WHAT YOU SHOULD DO ::
Return, from the material below, each line in which "forms" occurs.

ENTRIES SHOWN ::

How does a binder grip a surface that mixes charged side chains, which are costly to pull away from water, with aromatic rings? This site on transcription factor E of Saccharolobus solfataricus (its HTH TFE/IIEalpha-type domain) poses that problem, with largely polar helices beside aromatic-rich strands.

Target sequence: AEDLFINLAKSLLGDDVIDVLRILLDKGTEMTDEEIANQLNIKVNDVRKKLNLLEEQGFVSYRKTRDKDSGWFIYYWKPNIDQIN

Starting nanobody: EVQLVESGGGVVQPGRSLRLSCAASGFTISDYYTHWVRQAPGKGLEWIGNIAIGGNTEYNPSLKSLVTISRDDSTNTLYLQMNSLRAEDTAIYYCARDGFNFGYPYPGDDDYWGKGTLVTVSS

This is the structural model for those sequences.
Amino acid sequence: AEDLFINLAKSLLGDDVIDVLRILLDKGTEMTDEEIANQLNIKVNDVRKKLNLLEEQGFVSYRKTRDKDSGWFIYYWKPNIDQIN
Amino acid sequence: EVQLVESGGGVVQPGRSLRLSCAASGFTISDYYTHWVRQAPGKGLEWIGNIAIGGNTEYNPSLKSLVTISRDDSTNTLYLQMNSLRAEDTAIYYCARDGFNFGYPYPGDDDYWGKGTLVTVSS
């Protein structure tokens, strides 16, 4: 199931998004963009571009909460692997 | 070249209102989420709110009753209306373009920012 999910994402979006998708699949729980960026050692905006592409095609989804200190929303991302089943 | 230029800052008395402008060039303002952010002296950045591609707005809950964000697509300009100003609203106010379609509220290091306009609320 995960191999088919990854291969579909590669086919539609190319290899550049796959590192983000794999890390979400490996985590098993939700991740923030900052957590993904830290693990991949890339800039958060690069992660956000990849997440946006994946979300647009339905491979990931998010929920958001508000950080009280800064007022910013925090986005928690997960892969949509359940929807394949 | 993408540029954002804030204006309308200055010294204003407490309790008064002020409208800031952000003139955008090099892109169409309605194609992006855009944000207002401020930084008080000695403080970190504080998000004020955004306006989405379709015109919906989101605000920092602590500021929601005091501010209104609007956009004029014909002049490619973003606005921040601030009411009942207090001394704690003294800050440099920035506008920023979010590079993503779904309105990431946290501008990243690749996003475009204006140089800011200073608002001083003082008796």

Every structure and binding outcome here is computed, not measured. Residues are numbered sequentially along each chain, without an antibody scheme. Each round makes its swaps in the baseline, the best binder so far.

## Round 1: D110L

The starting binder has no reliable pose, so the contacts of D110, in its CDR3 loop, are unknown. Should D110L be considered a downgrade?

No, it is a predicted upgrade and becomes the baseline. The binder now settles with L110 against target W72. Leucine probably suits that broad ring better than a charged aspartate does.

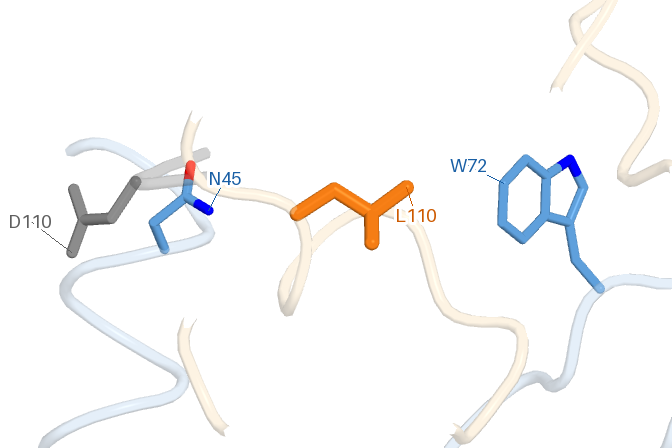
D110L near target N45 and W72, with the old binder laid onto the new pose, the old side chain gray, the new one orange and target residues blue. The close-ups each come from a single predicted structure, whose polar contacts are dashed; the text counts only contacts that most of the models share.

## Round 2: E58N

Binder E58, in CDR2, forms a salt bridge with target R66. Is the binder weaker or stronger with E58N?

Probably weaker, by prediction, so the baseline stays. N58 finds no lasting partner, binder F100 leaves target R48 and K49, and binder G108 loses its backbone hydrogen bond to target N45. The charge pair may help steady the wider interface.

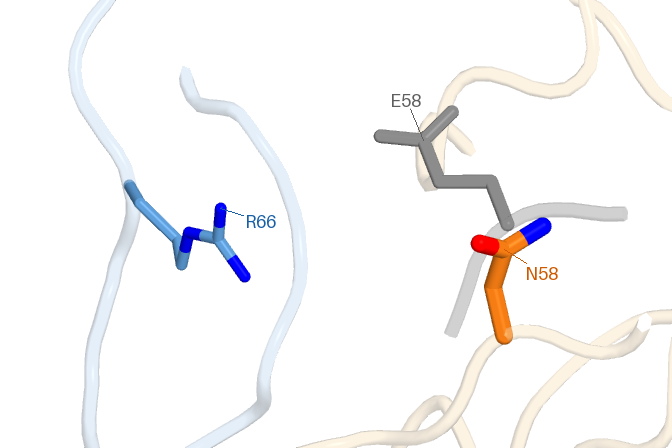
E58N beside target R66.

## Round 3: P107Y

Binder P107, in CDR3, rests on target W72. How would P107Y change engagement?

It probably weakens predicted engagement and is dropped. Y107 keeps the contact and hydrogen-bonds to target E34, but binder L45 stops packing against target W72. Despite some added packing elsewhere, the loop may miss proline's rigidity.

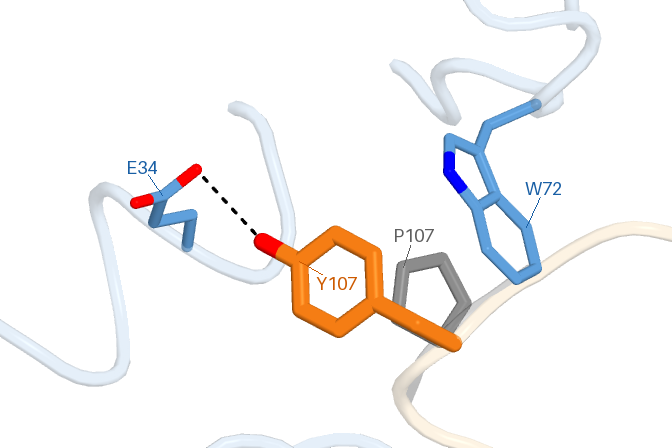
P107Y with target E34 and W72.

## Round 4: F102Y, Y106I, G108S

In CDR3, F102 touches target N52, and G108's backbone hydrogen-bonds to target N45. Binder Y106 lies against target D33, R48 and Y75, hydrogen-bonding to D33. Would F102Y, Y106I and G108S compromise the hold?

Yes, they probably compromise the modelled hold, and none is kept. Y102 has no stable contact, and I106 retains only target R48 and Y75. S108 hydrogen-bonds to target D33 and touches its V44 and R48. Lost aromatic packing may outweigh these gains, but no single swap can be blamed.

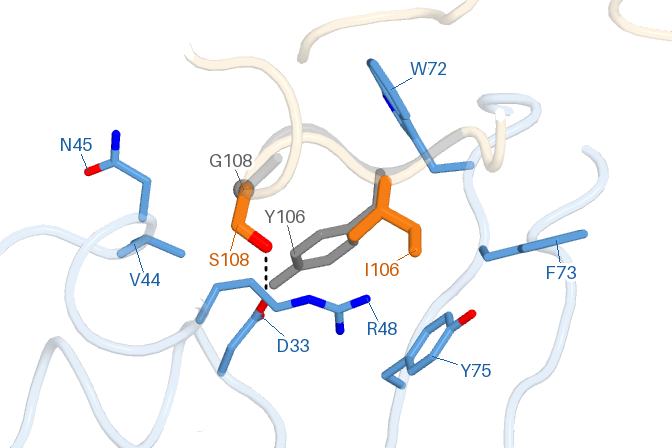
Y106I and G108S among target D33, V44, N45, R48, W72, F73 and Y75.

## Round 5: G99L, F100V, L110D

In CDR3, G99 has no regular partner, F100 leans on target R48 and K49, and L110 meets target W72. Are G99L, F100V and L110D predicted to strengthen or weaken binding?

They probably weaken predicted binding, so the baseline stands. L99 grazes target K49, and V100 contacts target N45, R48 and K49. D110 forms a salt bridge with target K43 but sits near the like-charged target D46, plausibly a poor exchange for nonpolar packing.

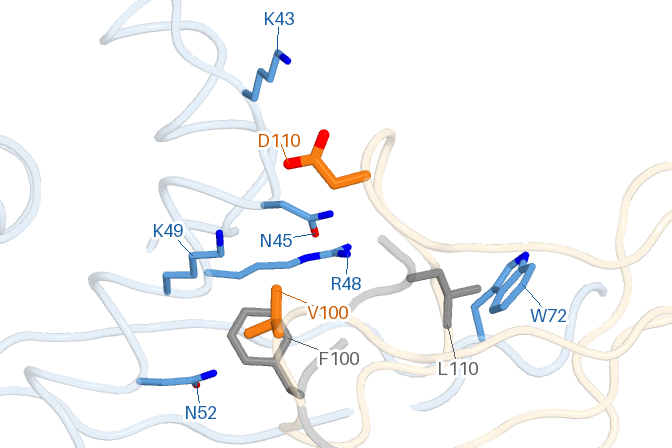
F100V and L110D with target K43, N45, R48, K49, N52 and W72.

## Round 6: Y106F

RESPONSE TO THIS TASK ::
Binder E58, in CDR2, forms a salt bridge with target R66. Is the binder weaker or stronger with E58N?
They probably weaken predicted binding, so the baseline stands. L99 grazes target K49, and V100 contacts target N45, R48 and K49. D110 forms a salt bridge with target K43 but sits near the like-charged target D46, plausibly a poor exchange for nonpolar packing.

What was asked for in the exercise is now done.